* Saved entries *
*** Begin section ***
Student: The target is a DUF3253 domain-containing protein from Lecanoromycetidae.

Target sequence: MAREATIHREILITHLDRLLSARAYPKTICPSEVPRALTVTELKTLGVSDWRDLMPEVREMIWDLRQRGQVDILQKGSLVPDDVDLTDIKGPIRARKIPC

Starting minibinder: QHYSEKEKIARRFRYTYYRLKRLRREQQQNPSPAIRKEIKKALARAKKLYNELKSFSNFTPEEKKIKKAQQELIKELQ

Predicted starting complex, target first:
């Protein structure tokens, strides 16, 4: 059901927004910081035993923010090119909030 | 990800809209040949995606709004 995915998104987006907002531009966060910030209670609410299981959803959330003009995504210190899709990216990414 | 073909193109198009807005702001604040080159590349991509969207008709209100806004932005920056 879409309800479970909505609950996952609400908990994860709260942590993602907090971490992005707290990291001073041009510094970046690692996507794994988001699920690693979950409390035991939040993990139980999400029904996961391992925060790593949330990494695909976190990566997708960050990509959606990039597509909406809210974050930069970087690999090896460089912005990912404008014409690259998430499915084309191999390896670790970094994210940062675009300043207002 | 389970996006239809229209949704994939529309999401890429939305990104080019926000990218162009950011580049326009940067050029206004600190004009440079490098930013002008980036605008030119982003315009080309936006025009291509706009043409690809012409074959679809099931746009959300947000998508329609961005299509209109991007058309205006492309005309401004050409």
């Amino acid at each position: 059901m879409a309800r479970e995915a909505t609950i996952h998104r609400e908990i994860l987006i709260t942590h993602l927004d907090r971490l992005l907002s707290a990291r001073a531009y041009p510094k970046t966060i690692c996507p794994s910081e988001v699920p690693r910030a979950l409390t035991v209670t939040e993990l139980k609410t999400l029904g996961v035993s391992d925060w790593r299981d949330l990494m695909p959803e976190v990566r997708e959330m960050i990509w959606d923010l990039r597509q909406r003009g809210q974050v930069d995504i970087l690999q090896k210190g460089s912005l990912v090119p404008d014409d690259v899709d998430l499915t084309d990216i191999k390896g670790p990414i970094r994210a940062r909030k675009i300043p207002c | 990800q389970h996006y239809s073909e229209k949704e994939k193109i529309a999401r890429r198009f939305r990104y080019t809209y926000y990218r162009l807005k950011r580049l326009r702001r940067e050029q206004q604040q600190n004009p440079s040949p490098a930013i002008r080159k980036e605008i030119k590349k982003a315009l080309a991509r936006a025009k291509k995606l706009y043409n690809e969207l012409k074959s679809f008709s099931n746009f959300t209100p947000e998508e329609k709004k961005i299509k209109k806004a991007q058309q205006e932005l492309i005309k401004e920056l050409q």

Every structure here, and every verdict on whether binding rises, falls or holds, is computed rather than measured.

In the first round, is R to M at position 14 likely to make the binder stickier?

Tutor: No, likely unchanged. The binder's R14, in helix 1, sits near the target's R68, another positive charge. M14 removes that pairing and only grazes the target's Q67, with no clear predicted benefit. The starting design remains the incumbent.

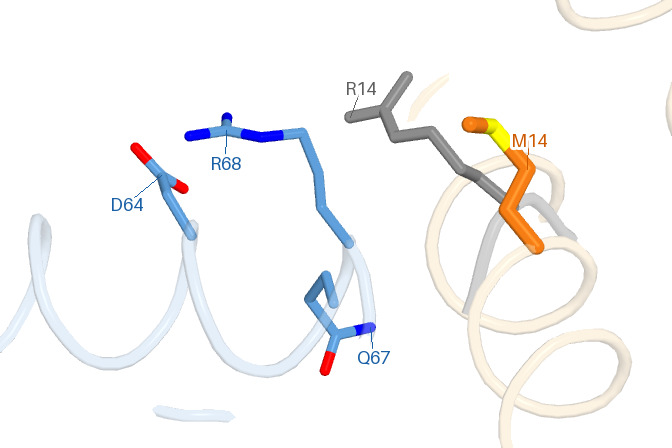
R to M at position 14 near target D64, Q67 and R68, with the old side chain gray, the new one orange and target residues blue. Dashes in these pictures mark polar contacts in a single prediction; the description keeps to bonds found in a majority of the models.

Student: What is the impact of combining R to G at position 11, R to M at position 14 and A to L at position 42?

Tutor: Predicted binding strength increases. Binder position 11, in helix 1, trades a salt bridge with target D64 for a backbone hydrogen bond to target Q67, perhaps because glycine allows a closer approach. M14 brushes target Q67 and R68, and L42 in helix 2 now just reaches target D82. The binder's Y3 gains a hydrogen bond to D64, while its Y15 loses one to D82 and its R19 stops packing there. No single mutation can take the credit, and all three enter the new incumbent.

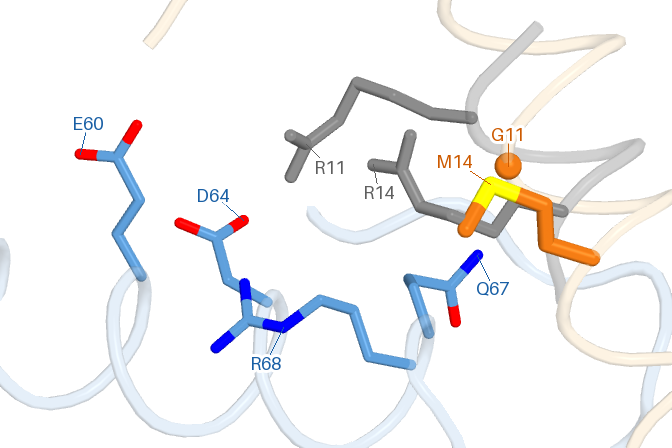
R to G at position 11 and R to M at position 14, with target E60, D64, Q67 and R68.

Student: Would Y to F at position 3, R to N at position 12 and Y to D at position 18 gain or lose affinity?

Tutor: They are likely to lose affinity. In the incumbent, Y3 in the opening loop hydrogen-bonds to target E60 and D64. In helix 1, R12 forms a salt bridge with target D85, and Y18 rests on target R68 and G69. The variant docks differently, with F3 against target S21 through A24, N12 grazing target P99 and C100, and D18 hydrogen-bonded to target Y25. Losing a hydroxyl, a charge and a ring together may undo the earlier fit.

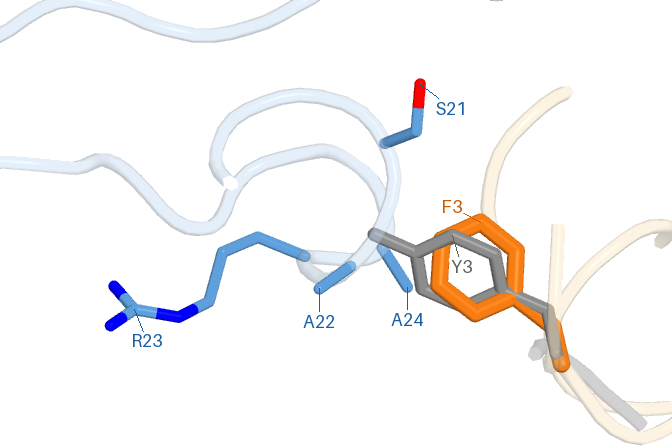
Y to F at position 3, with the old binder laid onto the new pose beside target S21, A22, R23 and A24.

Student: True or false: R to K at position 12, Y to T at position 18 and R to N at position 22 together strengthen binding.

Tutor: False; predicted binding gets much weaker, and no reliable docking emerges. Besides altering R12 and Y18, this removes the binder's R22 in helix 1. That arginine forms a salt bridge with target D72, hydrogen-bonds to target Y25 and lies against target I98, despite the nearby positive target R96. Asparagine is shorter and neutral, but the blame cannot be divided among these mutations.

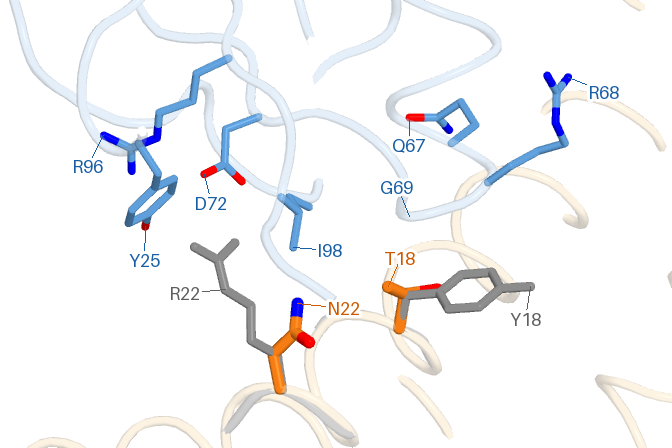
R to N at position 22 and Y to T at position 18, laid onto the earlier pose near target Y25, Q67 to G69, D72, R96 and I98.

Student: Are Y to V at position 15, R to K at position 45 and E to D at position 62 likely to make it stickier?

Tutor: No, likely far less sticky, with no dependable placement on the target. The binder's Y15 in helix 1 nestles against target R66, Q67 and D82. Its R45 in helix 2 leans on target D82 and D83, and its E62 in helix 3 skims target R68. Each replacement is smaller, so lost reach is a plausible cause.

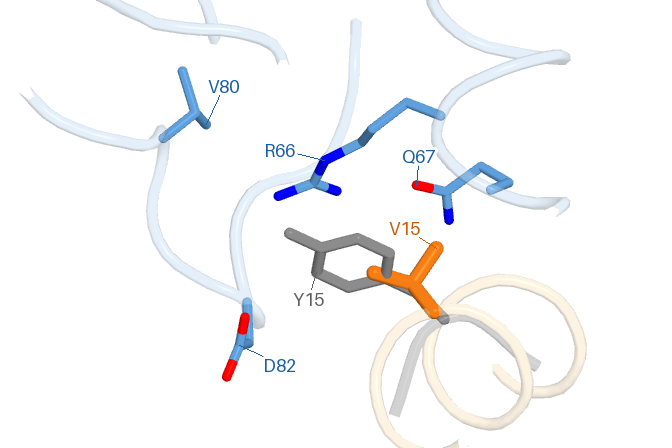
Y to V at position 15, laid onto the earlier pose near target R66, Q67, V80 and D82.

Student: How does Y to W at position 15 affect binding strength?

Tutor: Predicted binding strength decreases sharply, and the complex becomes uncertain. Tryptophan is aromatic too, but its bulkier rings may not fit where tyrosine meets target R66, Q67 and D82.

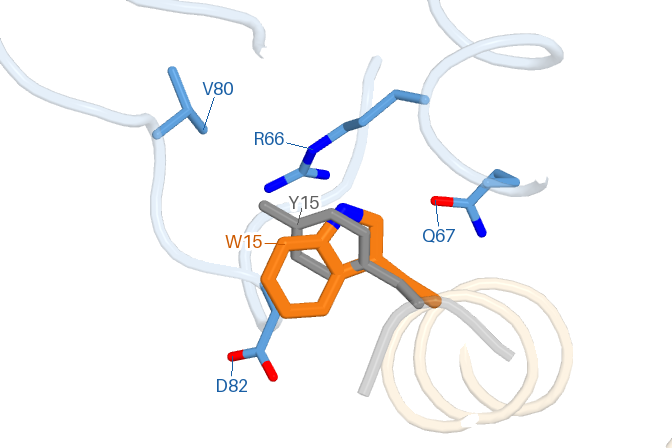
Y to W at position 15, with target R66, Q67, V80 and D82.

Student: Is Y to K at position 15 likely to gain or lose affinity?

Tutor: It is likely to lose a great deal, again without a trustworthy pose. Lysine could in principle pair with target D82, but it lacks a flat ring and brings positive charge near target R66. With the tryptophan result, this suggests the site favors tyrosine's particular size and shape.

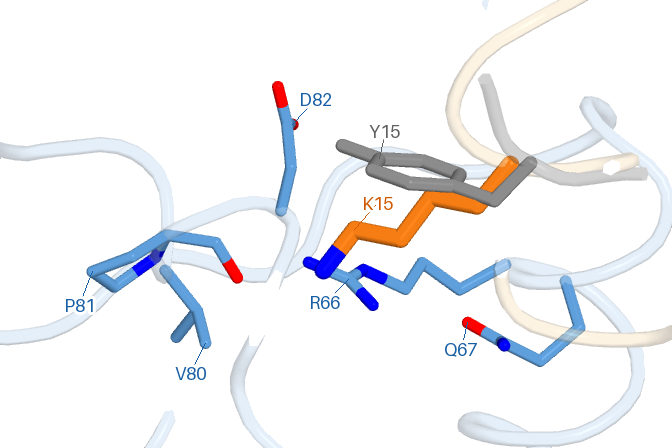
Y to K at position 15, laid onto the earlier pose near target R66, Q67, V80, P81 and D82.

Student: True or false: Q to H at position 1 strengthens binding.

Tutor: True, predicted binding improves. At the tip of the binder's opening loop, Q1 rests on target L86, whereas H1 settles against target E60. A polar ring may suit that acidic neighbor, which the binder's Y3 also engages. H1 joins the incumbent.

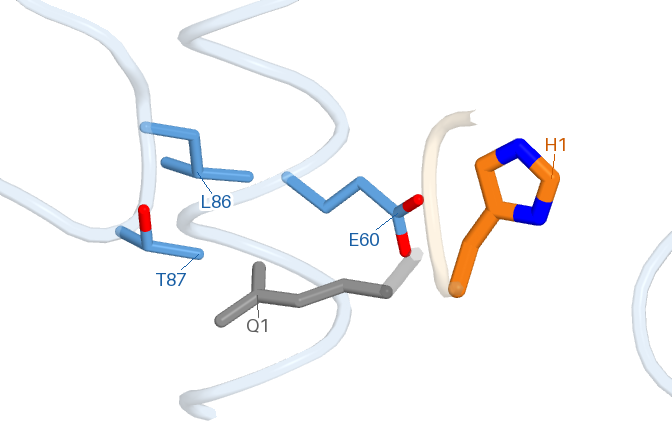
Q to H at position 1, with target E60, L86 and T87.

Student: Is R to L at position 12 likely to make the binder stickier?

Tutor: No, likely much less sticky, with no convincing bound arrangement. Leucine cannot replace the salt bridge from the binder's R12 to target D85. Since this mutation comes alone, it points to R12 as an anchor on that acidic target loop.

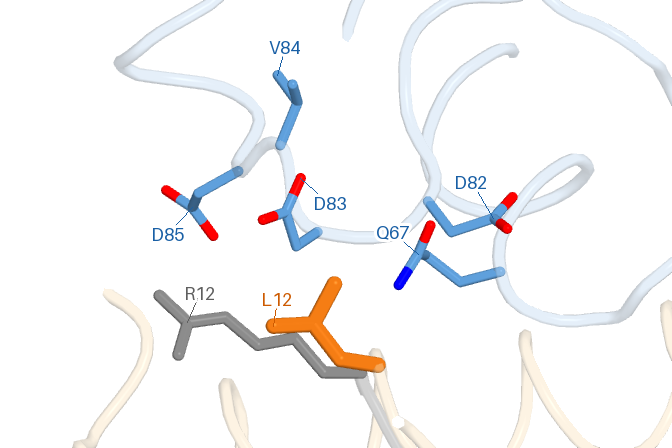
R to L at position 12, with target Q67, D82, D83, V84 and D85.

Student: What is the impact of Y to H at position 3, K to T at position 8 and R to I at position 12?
*** End section ***
* Work task *
From the line containing "Q to H at position 1, with" through the last line of the records above, reproduce every line exactly, leaving out the pictures.

* Response to this exercise *
Q to H at position 1, with target E60, L86 and T87.

Student: Is R to L at position 12 likely to make the binder stickier?

Tutor: No, likely much less sticky, with no convincing bound arrangement. Leucine cannot replace the salt bridge from the binder's R12 to target D85. Since this mutation comes alone, it points to R12 as an anchor on that acidic target loop.

R to L at position 12, with target Q67, D82, D83, V84 and D85.

Student: What is the impact of Y to H at position 3, K to T at position 8 and R to I at position 12?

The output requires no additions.